Amaya comments on share price surge amid PokerStars rumours
Canadian gaming supplier tries to dampen speculation after it's linked to M&A activity with online poker giant

Amaya Gaming has tried to dampen speculation linking it to a merger deal with PokerStars that saw its share price rise by almost a third since Friday, with a carefully worded statement that came short of an outright denial.
Gambling news site CalvinAyre reported on Saturday the two firms have struck a deal which would see Amaya take control of PokerStars in order secure its re-entry into the regulated US market.
The story followed news Amaya’s share price rose by more than 30% to as high as CA11.45c at the end of last week before settling at 10.55c at the end of Monday having been stable at around 7.5c earlier this month.
On the back of the share price rise the Canadian supplier yesterday issued a statement which, while not ruling out the deal, made clear that no agreement is in place at this time.

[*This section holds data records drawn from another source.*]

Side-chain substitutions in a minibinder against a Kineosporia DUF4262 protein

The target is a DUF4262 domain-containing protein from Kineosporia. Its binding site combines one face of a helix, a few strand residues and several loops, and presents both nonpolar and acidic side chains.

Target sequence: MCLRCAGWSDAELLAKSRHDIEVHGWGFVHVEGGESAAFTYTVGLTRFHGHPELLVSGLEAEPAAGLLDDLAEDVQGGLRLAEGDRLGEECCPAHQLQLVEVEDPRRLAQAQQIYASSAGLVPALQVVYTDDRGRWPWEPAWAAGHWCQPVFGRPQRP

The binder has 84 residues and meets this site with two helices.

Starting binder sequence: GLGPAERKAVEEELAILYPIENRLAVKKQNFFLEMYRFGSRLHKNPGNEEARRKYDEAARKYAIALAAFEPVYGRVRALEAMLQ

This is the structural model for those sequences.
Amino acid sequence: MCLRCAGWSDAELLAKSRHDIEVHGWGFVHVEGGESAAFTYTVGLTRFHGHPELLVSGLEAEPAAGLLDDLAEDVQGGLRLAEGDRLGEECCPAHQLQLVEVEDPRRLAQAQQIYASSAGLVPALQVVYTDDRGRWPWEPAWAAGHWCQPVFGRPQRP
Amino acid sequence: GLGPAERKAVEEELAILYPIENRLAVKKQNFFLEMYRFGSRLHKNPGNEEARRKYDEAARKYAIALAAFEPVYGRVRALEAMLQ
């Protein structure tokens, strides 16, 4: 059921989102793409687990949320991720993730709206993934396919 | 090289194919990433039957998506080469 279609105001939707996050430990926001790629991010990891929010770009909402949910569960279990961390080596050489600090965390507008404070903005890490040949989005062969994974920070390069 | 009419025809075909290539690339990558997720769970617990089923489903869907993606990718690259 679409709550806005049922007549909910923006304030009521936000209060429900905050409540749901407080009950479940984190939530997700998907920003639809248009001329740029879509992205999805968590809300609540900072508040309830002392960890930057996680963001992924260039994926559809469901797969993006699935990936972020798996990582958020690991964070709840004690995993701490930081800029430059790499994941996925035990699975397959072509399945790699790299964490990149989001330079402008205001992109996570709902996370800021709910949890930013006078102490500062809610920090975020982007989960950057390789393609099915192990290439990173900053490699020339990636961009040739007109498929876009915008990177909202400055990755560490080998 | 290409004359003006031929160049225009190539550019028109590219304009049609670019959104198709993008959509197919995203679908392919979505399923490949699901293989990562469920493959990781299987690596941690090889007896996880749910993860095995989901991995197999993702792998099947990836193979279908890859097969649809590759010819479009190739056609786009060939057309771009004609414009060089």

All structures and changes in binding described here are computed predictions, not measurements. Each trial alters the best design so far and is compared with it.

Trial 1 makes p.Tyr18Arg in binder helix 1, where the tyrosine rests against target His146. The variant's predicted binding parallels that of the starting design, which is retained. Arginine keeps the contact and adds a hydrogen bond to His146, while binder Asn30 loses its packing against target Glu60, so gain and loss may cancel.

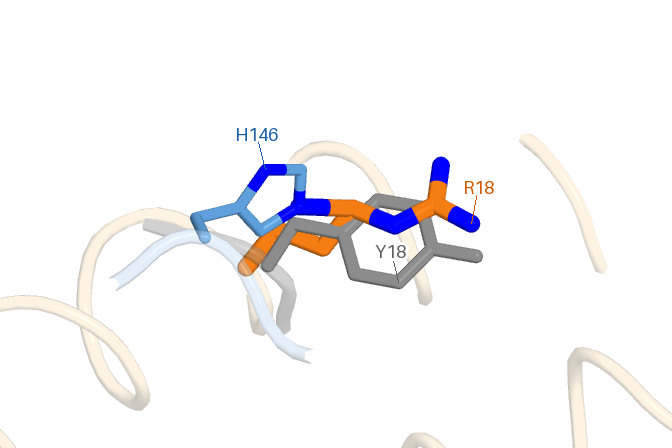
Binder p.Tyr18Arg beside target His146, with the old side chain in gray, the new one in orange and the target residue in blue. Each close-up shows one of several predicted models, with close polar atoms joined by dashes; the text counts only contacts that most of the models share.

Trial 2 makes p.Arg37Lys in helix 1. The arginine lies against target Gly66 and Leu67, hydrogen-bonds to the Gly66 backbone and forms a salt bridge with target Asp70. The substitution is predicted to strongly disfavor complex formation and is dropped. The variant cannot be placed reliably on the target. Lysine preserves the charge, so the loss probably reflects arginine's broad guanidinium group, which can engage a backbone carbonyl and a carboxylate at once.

“Strategic acquisitions have been and are one component of the company’s growth strategy and, as such, Amaya regularly evaluates potential acquisition opportunities,” the Amaya statement said.
“From time to time, this process leads to discussions with potential acquisition targets. There can be no assurance that any such discussions will ultimately lead to a transaction. As a general policy, Amaya does not publicly comment on potential acquisitions unless and until a binding legal agreement has been signed,” the statement added.
Amaya has an aggressive acquisition growth strategy with the firm’s deals including buying the Ongame poker network from bwin.party and land-based provider Cadillac Jack in 2012 as well as lottery provider Diamond Game in 2013.
But the rumoured acquisition of PokerStars would be by far its largest move to-date and seems logistically challenging with Amaya’s current balance sheet and market capitalisation values.
PokerStars declined to comment on this article.